§ Exercise
Locate the line bearing "LC F31V beside" in the material below, then reproduce it and each following line up to and including the line bearing "LC Leu33, also".

§ Listed entries
· · ·

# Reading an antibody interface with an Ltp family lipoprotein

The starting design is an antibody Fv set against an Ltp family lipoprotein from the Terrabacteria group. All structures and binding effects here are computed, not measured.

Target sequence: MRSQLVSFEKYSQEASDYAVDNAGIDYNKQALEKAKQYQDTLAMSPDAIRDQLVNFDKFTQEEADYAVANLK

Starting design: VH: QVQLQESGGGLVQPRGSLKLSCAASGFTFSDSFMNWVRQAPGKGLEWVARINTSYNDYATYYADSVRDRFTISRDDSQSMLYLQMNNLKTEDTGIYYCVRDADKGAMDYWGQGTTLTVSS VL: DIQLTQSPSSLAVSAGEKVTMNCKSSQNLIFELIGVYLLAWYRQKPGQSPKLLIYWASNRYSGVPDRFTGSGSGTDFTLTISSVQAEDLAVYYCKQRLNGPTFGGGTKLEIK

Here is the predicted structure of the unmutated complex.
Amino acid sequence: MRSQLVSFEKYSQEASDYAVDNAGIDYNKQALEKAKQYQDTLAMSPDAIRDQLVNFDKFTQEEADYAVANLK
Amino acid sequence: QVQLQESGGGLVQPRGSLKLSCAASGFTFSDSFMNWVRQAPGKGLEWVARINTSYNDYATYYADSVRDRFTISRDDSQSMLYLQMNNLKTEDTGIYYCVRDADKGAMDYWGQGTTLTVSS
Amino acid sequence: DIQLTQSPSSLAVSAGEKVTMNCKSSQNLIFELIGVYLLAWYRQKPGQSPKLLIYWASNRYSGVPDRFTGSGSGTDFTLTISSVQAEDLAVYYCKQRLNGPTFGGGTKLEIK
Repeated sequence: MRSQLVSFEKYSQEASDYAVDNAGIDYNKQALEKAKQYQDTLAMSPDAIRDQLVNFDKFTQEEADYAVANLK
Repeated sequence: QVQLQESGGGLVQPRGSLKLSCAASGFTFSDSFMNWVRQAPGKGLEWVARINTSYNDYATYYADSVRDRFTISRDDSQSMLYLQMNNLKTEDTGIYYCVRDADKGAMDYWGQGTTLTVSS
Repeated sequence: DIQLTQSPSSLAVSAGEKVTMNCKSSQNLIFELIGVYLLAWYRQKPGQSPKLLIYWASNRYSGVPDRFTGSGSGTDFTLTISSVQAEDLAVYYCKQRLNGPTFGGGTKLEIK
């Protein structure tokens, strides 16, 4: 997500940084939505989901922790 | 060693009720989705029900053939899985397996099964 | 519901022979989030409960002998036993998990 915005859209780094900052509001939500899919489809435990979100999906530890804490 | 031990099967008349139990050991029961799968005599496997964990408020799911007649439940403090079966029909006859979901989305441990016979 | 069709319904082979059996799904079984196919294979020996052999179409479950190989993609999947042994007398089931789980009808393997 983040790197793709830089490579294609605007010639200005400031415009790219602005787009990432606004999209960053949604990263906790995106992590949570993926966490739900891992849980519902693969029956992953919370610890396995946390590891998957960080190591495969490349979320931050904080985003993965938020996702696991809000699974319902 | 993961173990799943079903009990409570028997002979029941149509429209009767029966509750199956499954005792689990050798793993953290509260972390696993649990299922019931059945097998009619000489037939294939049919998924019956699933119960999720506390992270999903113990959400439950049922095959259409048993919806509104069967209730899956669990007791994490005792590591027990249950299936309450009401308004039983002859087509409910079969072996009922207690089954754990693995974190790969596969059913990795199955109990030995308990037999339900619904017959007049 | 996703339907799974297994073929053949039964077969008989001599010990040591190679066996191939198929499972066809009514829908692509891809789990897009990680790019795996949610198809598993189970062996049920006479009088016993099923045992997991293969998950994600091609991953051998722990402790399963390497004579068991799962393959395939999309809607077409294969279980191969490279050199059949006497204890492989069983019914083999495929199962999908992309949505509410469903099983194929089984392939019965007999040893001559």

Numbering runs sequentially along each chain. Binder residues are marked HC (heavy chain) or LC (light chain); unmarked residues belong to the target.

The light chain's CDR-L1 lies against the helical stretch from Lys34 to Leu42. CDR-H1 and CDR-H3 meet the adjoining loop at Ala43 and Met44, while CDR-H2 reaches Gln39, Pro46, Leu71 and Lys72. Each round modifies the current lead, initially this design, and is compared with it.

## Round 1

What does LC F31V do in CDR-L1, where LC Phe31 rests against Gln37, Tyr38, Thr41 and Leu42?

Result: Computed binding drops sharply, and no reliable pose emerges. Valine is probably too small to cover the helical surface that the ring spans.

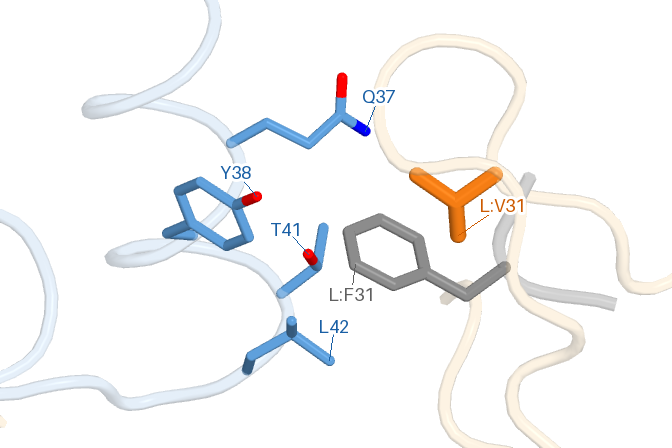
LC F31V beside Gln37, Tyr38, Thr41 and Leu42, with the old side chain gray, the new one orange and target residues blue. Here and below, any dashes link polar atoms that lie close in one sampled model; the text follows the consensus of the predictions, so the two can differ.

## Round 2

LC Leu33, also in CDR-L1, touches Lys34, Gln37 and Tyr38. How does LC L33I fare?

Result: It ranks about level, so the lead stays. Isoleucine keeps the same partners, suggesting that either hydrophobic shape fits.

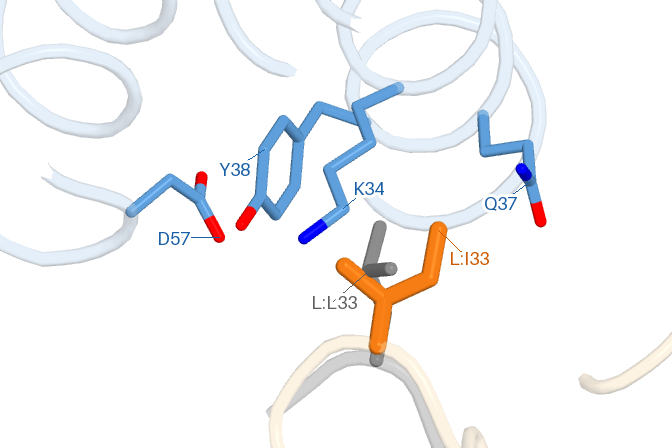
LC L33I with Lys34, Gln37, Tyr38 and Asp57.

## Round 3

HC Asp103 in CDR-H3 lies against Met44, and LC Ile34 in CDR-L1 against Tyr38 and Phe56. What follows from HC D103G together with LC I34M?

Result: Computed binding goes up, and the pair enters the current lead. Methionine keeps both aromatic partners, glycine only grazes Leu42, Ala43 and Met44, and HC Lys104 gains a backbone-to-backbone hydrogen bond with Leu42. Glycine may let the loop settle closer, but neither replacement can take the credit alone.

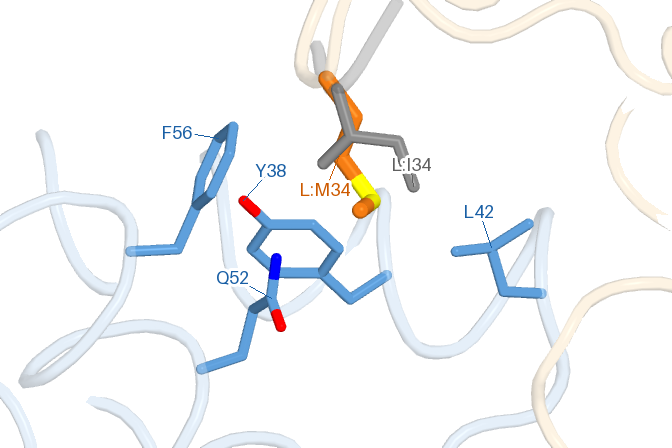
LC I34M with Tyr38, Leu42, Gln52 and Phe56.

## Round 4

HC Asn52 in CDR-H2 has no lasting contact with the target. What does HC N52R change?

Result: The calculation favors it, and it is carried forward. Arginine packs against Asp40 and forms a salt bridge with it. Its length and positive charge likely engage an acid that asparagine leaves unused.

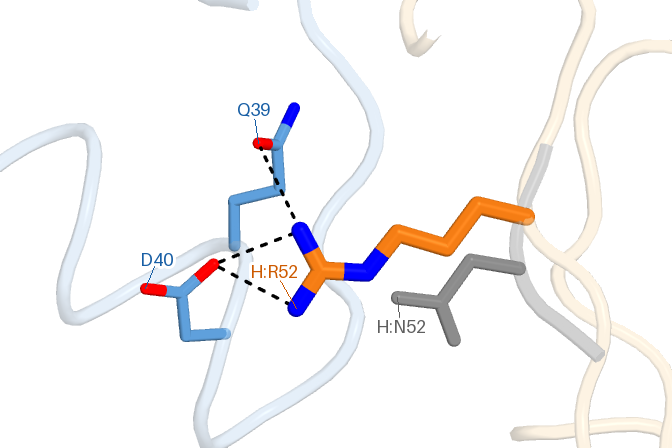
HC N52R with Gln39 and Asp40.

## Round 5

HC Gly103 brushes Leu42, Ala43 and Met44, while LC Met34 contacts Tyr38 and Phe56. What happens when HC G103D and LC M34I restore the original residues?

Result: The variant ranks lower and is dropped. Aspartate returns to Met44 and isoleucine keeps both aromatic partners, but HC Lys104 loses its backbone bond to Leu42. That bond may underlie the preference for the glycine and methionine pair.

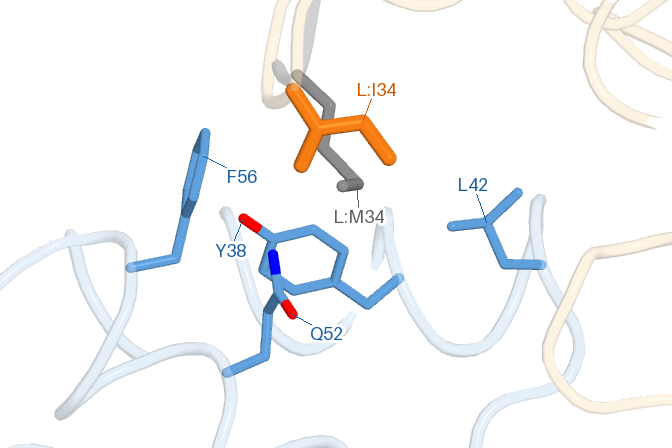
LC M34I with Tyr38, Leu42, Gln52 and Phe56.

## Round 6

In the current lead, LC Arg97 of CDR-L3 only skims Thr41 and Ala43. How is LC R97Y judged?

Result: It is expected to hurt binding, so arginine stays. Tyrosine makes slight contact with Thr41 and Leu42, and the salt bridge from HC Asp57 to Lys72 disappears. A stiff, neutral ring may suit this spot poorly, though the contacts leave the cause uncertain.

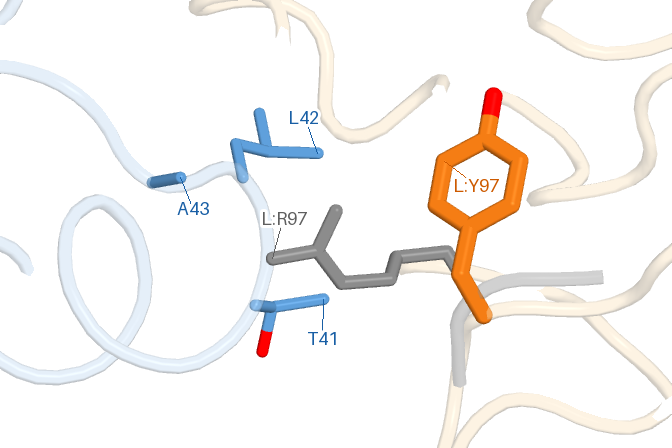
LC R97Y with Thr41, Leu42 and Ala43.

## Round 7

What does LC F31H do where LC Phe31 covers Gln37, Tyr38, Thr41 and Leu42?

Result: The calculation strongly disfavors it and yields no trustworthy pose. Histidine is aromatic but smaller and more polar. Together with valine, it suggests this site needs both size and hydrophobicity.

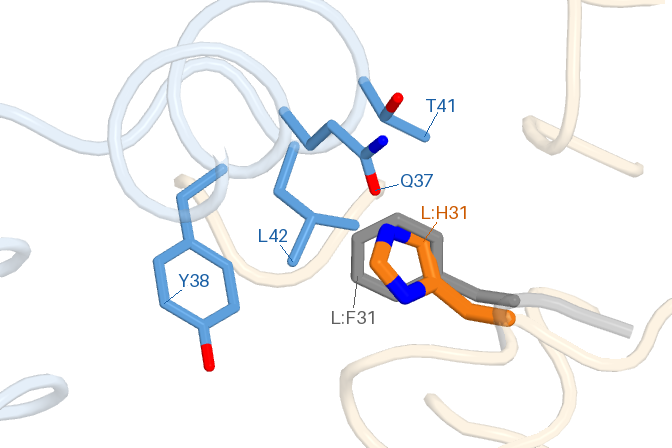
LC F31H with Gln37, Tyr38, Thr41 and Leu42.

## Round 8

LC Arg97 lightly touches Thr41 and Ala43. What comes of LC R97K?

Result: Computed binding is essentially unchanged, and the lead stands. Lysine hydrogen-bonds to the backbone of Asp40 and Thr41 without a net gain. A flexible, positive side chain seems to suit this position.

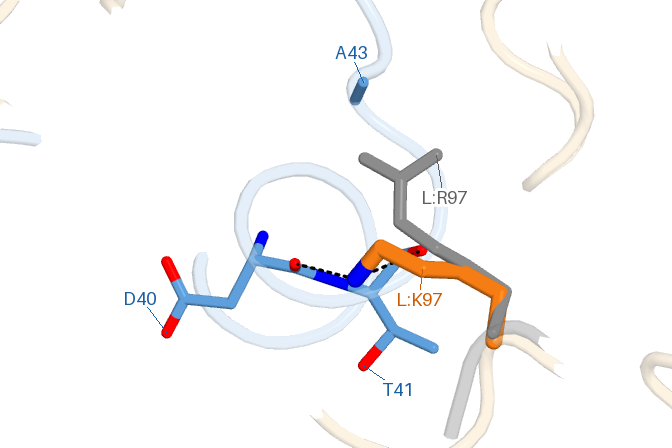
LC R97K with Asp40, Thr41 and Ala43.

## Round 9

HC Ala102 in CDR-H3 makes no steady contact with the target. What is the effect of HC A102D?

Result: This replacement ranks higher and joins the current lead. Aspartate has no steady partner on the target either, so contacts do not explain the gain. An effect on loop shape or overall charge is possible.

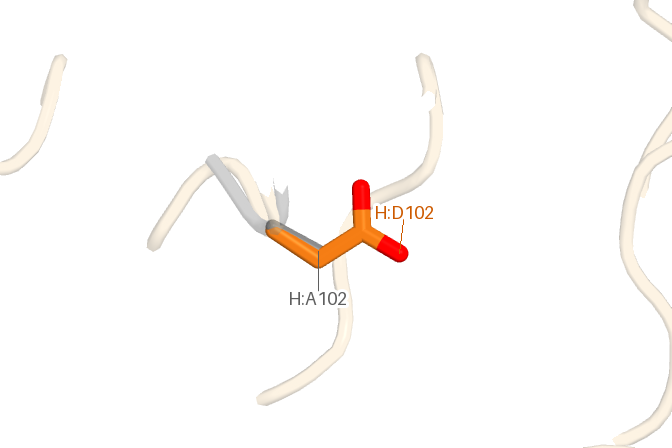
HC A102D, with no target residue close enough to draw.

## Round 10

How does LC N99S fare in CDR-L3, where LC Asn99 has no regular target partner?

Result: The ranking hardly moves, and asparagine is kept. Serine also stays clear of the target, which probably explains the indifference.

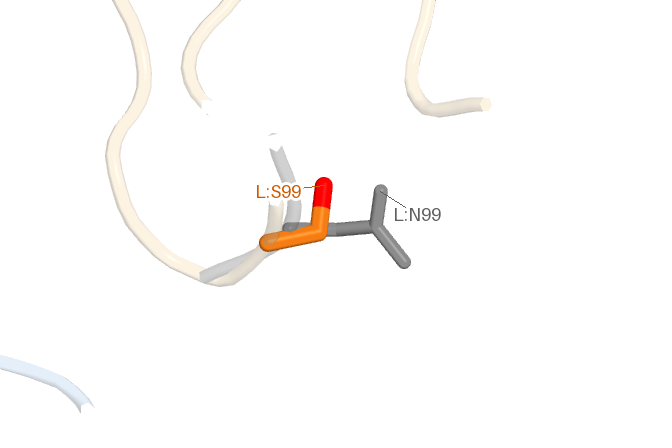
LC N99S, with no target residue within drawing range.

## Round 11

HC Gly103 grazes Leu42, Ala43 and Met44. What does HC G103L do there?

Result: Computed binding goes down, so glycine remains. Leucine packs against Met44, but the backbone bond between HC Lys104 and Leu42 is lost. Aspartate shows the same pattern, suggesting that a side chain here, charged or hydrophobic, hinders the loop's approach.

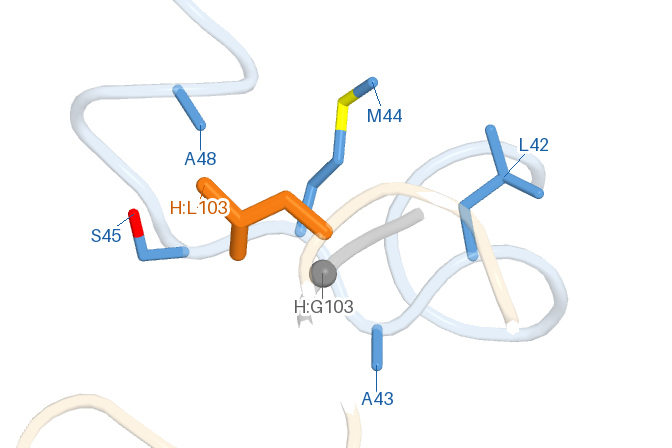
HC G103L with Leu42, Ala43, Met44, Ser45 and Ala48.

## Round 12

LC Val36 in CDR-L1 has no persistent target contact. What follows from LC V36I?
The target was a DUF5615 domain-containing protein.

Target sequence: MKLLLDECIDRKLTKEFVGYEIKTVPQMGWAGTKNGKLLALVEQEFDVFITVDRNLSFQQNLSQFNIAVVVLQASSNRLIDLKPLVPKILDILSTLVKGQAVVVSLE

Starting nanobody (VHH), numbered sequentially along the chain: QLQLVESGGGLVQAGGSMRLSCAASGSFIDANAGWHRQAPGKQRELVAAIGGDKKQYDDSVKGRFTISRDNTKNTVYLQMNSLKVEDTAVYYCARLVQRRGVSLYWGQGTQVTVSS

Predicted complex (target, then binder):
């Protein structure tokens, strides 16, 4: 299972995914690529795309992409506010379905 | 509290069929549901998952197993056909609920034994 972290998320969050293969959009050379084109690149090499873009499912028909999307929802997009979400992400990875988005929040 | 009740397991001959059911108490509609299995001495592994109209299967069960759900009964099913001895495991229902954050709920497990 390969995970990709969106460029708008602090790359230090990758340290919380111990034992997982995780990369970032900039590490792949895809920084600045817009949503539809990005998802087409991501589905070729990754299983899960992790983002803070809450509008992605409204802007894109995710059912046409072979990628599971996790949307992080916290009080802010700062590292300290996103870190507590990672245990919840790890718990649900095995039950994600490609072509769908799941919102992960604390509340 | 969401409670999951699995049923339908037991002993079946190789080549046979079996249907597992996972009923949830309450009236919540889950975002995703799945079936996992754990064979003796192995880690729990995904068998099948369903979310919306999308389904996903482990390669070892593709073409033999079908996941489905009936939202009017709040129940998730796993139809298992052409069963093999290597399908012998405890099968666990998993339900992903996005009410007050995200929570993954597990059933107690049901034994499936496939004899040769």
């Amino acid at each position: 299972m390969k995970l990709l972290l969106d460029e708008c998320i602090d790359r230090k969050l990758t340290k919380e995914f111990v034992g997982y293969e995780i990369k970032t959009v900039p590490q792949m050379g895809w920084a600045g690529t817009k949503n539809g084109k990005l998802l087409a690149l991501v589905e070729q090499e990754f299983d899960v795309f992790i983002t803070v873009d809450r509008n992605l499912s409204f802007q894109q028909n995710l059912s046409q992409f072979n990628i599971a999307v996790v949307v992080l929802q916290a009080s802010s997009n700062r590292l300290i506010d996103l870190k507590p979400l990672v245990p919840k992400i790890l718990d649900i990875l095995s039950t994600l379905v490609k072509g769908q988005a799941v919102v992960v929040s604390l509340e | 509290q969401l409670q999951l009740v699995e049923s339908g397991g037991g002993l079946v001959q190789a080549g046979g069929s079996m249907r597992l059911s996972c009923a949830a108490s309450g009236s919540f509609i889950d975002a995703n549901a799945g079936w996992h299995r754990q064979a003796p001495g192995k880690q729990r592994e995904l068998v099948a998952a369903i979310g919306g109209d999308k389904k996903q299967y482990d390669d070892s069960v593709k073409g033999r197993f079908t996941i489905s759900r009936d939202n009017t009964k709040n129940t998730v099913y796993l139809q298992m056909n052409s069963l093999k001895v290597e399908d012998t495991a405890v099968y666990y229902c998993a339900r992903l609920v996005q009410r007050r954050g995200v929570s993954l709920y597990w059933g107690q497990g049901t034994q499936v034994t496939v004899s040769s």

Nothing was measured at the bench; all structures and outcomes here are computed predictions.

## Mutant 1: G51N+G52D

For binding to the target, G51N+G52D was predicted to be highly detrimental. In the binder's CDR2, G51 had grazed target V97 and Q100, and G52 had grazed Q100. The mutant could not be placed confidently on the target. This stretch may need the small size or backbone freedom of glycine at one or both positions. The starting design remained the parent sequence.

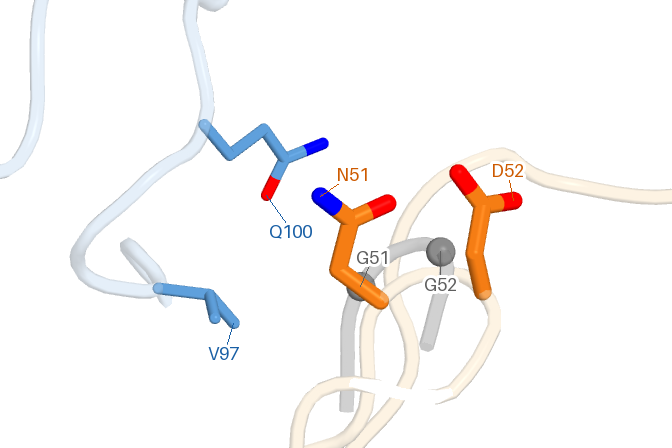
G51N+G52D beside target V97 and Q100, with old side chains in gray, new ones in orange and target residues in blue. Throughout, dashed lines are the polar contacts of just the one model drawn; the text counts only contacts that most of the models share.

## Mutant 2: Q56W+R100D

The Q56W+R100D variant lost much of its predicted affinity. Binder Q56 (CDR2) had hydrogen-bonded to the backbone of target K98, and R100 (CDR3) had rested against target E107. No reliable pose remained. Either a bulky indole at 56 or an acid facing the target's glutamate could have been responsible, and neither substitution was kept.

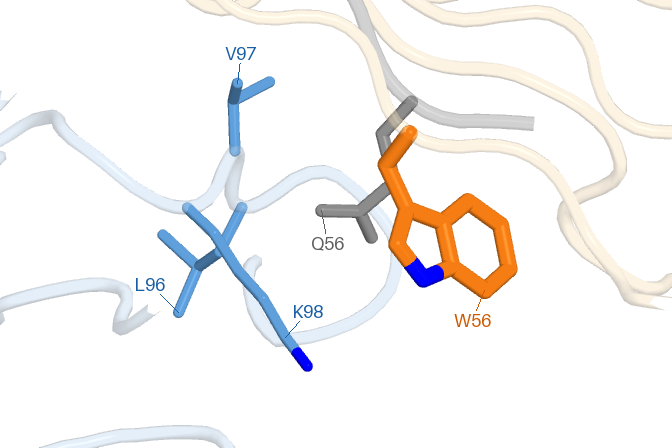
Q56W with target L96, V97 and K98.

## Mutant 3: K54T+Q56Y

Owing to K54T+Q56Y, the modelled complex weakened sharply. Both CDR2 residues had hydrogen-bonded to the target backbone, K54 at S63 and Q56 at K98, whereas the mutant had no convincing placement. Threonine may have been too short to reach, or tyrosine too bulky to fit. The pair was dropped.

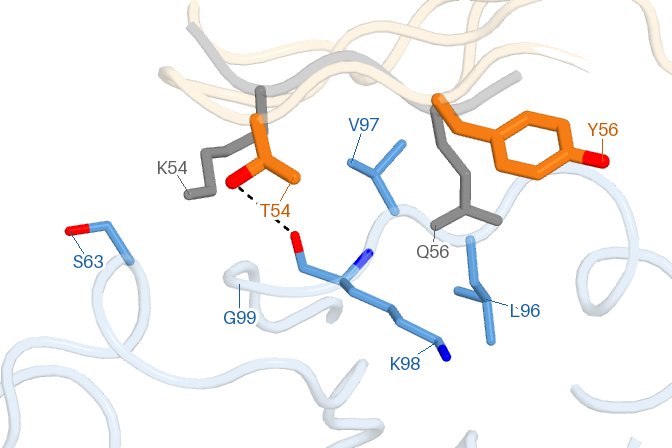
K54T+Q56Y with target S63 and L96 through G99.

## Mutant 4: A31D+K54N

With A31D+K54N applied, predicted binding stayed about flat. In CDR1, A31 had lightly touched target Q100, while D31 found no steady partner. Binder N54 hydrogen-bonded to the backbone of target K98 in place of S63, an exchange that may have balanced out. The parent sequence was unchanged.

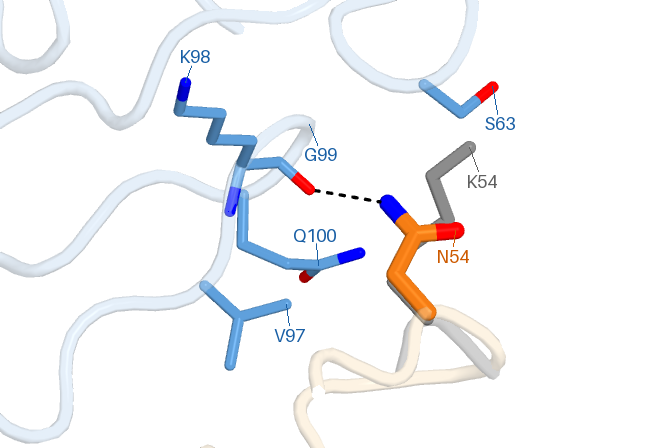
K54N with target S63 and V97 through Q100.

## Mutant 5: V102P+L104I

· · ·

§ Problem solution
LC F31V beside Gln37, Tyr38, Thr41 and Leu42, with the old side chain gray, the new one orange and target residues blue. Here and below, any dashes link polar atoms that lie close in one sampled model; the text follows the consensus of the predictions, so the two can differ.

## Round 2

LC Leu33, also in CDR-L1, touches Lys34, Gln37 and Tyr38. How does LC L33I fare?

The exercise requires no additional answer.